The following newsletter was written by Heath Issacs, who is a bankruptcy attorney we have done a lot of work with, from bankruptcy petition drafting, to live bankruptcy seminars.
First a little info about Heath:
Heath began filing consumer bankruptcies in 1996. During his career, he has worked as corporate counsel for Intermountain Health Care, Alltel and CellularOne. He owns MyBankruptcyTeam, which is not only a law firm but a VBA firm as well. His VBA firm services more than 20 law firms outside of Utah and 6 firms in the state.
Retirement Accounts: They are not always property of the estate.
If you're working on a case where the debtor has a large trust or retirement account, you will want to be aware of how to manage the accounts in regards to Schedule B. Many debtors will worry about jeopardizing their retirement money when they file bankruptcy. In several states the exemptions do not cover cash on hand and bank accounts. In these states, attorneys will coach their clients to convert cash into exempt property before filing.
Trustees will often ask if the debtor has a retirement account like an IRA or 401k.
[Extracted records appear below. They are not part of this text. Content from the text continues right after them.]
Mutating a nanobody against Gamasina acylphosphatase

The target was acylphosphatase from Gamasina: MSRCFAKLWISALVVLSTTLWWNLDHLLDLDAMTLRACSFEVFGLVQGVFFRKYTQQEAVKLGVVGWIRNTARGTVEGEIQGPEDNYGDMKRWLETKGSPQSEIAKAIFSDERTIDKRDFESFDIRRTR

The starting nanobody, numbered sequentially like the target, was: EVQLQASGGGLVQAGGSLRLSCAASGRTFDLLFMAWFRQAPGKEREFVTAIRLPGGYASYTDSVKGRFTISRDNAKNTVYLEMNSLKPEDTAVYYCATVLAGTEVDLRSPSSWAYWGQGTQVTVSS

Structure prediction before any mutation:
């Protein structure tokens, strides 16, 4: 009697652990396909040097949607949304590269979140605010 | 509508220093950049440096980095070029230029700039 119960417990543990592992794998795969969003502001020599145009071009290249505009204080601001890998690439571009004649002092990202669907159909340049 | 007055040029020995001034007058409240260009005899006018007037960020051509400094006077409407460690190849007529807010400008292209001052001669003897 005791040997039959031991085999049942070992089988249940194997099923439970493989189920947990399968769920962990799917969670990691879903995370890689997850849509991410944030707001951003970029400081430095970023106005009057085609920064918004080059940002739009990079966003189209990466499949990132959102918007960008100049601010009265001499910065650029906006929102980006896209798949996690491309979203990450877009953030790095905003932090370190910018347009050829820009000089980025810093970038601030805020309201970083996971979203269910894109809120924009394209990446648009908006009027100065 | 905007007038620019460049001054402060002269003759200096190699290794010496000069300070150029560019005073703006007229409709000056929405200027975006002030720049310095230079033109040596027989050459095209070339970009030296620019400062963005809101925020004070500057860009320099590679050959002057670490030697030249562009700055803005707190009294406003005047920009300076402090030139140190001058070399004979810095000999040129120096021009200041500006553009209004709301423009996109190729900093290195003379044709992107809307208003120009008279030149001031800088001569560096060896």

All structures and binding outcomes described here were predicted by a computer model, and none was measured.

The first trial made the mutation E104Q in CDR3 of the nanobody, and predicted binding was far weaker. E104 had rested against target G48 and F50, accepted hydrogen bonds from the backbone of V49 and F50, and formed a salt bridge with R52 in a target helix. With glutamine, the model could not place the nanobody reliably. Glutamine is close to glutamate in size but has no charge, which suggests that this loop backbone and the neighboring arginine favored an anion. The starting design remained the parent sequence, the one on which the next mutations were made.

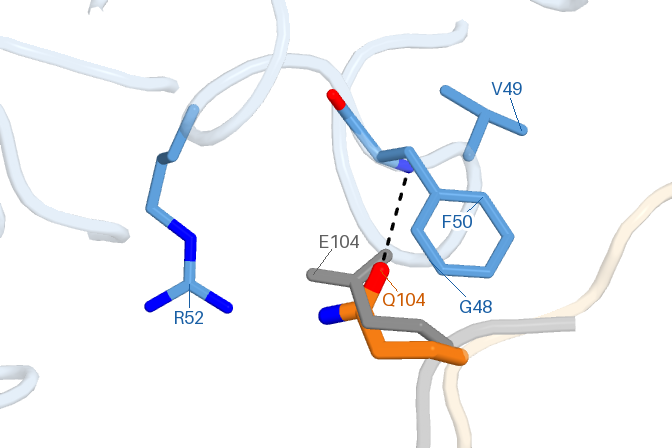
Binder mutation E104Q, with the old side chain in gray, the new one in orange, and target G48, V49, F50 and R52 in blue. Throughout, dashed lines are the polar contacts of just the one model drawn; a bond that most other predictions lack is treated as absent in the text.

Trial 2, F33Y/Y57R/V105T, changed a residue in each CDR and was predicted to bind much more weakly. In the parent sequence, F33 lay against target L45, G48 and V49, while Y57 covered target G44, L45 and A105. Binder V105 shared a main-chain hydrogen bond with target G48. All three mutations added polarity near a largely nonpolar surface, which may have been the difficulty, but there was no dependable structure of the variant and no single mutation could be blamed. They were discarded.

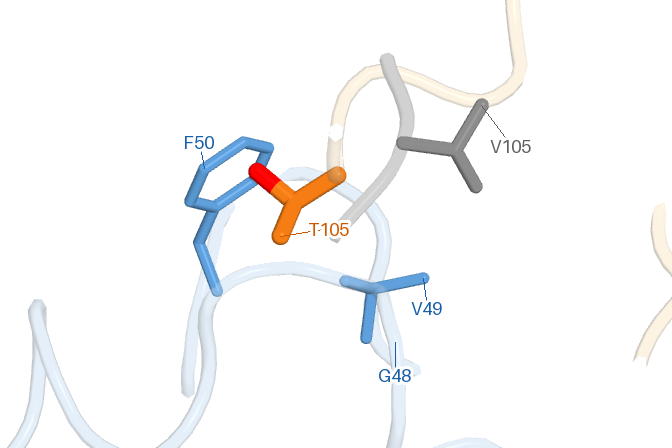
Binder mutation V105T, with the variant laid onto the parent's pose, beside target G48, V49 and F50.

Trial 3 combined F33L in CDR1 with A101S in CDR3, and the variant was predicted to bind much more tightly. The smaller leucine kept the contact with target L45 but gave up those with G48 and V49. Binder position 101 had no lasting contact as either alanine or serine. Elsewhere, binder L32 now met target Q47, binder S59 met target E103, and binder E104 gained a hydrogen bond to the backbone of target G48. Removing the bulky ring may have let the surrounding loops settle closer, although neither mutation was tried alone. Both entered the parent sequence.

They may also ask about trust accounts where the debtor is a beneficiary. Here's how the federal law applies to these assets.
401k's and IRA's
In 1992, the US Supreme Court ruled that ERISA qualified retirement accounts are not property of the bankruptcy estate. Patterson v. Shumate, 504 U.S. 753. What does this mean for you? Technically, you don't need to even mention the account on Schedule B of the bankruptcy petition. However, if a trustee asks and finds out the account exists, he or she will likely become accusatory and suspicious of the remainder of the case, thinking assets have been hidden.
PRACTICE TIP: Many attorneys have adopted the practice of listing a 401k or IRA on Schedule B but including language similar to this:
Pursuant to Patterson v. Shumate, this account is ERISA qualified and is not property of the estate. Disclosure is made in the event of a change in the law.
Then on Schedule C, many practitioners will still claim the state law exemption but add the same language above in the explanation section.
Use Federal Exemption & State Exemption
Many states do not allow the use of the federal exemptions. However, the 2005 changes to the bankruptcy law allow debtors in all states to use the retirement account exemption found in 11 U.S.C. 522(b)(3)(c). Good practitioners will mention the accounts and then use both the state and federal exemptions protecting the entire amount. In re Braulick, 360 B.R. 327.
State Statutes and 12 Month Contributions
In several states, statutes exist that specifically indicate the contributions a debtor makes to a 401k account during the year prior to filing are not exempt and are available to the bankruptcy trustee. For example, a debtor with $40,000 in a 401k may have made $50 contributions from each paycheck during the prior year, adding up to $1,200. In Vermont and Utah these statutes are in place. However, in Vermont the bankruptcy courts ruled that the statute is not enforceable and the money is not available to the trustee. In re Leahy, 370 B.R. 620.